§ WHAT THE EXERCISE ASKS: The needed output is the run of lines below from the one containing "The eighth trial" through the one containing "Histidine in place of Phe25 and", copied exactly and free of pictures.

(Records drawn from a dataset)

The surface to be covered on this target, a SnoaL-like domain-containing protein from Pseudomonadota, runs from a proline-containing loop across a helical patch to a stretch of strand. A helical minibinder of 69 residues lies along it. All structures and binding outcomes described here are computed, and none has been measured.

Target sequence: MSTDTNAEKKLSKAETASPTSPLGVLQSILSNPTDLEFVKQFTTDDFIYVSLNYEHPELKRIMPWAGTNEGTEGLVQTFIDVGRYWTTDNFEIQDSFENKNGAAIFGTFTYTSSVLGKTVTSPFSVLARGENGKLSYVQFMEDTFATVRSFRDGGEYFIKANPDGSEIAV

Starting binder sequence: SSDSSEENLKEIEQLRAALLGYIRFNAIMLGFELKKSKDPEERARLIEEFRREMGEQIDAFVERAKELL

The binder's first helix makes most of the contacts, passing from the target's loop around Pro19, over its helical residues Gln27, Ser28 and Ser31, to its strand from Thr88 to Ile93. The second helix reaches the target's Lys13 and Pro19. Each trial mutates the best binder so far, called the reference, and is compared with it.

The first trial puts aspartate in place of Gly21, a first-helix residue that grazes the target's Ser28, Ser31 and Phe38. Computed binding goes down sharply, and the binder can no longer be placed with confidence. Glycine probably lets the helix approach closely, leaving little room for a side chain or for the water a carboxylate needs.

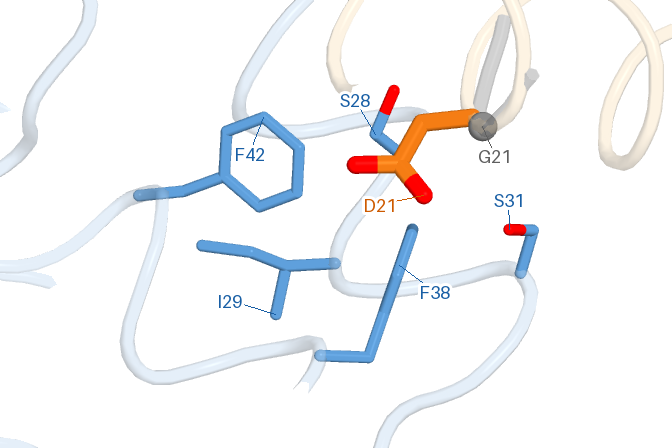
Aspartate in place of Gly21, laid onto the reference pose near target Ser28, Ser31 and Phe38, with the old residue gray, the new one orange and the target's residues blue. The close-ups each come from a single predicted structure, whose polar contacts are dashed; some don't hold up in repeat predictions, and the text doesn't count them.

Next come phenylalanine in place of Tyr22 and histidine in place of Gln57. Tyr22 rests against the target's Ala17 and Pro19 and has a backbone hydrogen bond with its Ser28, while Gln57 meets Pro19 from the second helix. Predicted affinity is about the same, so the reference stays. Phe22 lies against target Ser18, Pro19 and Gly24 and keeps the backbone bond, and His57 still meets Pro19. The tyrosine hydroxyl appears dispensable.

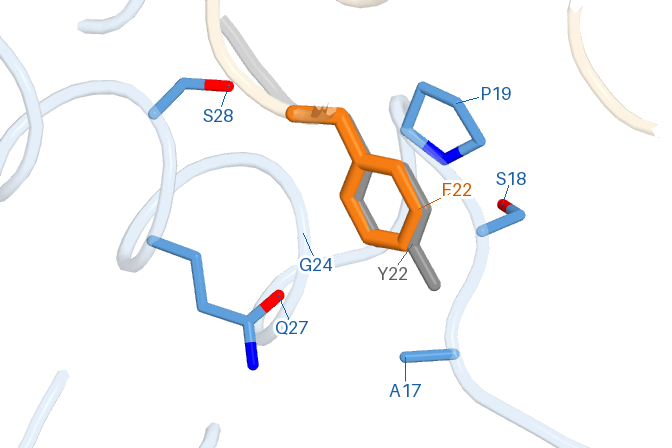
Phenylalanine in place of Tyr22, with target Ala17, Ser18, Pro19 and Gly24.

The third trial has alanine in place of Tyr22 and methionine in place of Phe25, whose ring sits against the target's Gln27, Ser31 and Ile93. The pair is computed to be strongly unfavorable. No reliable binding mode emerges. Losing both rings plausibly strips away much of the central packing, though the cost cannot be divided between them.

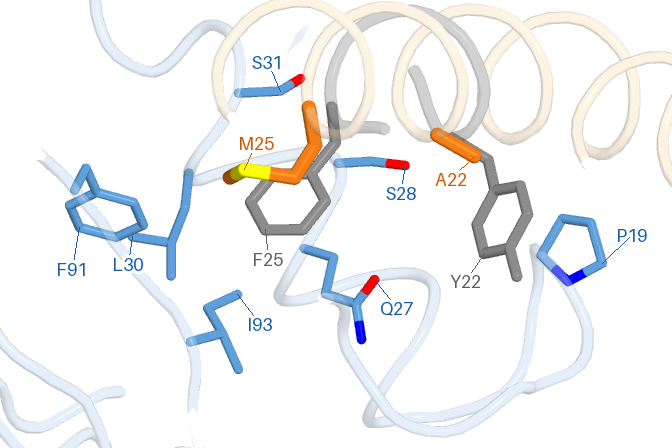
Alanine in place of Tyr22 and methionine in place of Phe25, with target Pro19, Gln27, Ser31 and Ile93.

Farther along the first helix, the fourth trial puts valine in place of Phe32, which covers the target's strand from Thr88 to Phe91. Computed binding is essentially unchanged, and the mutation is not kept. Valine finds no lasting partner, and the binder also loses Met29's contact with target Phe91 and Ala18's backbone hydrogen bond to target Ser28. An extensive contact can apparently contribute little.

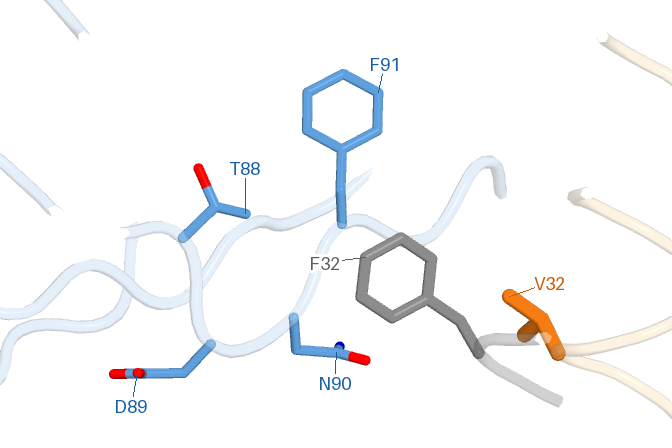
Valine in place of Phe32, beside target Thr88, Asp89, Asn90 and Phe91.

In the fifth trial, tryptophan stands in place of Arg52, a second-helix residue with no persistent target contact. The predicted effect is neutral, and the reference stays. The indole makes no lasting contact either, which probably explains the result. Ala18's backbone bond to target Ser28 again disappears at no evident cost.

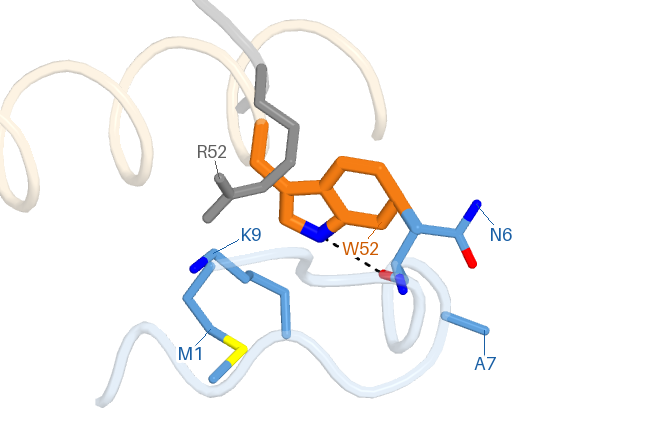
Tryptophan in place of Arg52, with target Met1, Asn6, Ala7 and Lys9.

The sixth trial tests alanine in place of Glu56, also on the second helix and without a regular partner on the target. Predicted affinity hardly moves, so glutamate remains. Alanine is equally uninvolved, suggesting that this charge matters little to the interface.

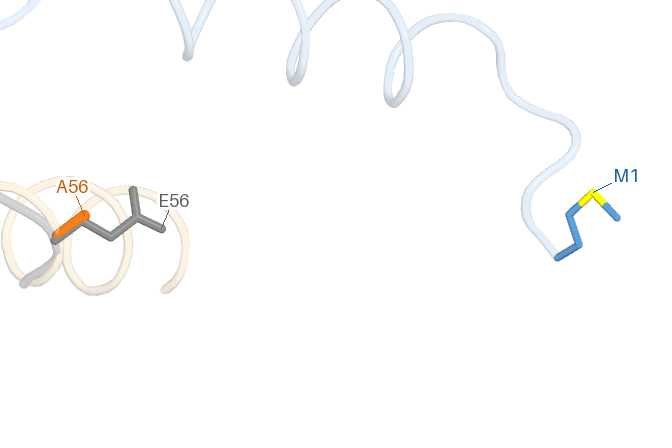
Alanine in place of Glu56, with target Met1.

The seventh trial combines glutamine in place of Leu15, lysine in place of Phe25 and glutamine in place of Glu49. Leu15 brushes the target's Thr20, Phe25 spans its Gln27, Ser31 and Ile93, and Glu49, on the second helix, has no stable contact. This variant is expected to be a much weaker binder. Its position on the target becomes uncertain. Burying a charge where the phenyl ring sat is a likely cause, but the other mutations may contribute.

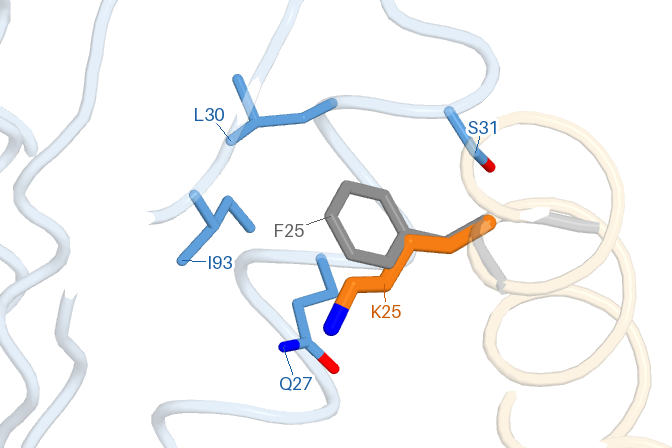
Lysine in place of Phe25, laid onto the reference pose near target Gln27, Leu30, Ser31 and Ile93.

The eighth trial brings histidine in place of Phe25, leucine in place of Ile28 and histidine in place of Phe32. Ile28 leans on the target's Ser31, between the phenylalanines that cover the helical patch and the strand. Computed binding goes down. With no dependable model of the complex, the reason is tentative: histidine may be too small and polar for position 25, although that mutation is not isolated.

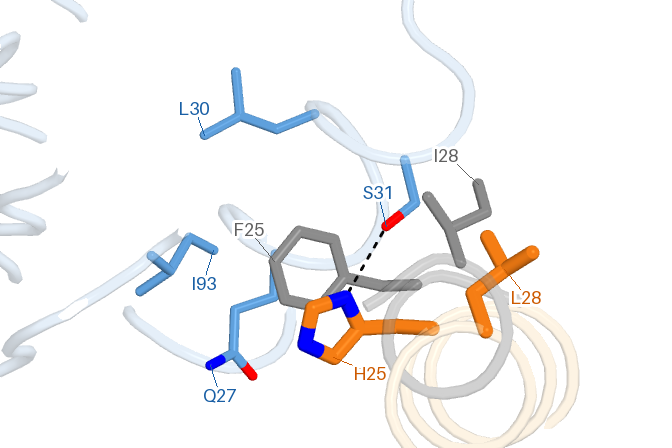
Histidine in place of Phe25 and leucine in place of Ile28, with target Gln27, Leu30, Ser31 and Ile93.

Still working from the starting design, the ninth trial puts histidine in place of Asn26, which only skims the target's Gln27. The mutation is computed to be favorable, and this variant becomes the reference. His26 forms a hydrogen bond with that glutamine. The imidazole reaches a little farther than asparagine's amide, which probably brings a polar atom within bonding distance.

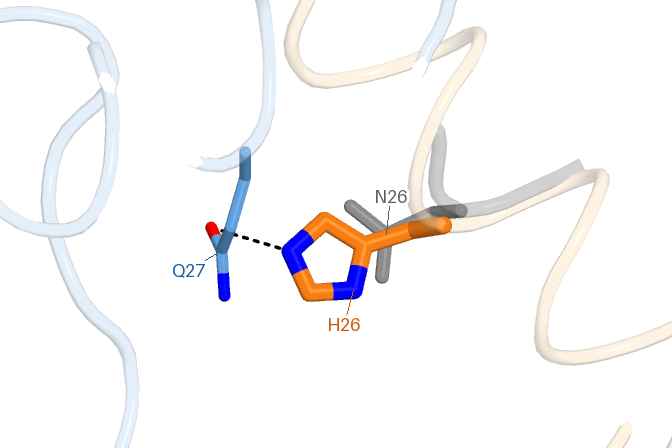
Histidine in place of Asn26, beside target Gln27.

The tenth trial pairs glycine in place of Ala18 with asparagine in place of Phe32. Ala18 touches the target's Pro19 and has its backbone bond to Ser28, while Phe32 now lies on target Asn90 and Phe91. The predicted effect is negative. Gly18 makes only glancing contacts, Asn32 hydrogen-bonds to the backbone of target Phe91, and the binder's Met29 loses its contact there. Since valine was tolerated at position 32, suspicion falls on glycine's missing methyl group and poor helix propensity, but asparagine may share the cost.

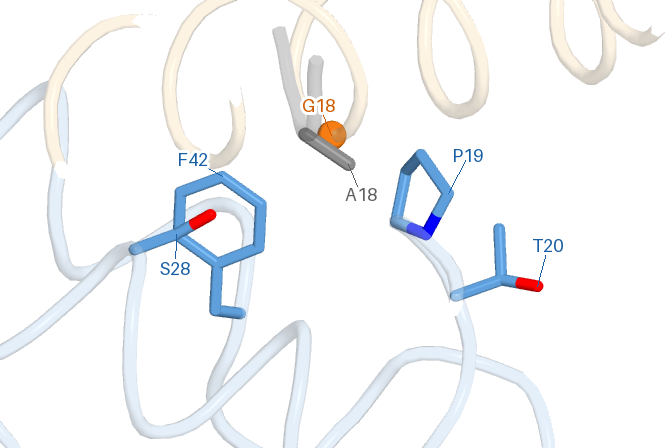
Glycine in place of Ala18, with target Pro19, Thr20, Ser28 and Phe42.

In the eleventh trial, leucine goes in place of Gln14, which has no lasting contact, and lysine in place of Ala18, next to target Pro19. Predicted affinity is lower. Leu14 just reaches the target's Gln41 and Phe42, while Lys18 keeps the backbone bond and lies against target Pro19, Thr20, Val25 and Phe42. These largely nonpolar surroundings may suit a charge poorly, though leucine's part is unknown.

§ OUTPUT OF THE EXERCISE:
The eighth trial brings histidine in place of Phe25, leucine in place of Ile28 and histidine in place of Phe32. Ile28 leans on the target's Ser31, between the phenylalanines that cover the helical patch and the strand. Computed binding goes down. With no dependable model of the complex, the reason is tentative: histidine may be too small and polar for position 25, although that mutation is not isolated.

Histidine in place of Phe25 and leucine in place of Ile28, with target Gln27, Leu30, Ser31 and Ile93.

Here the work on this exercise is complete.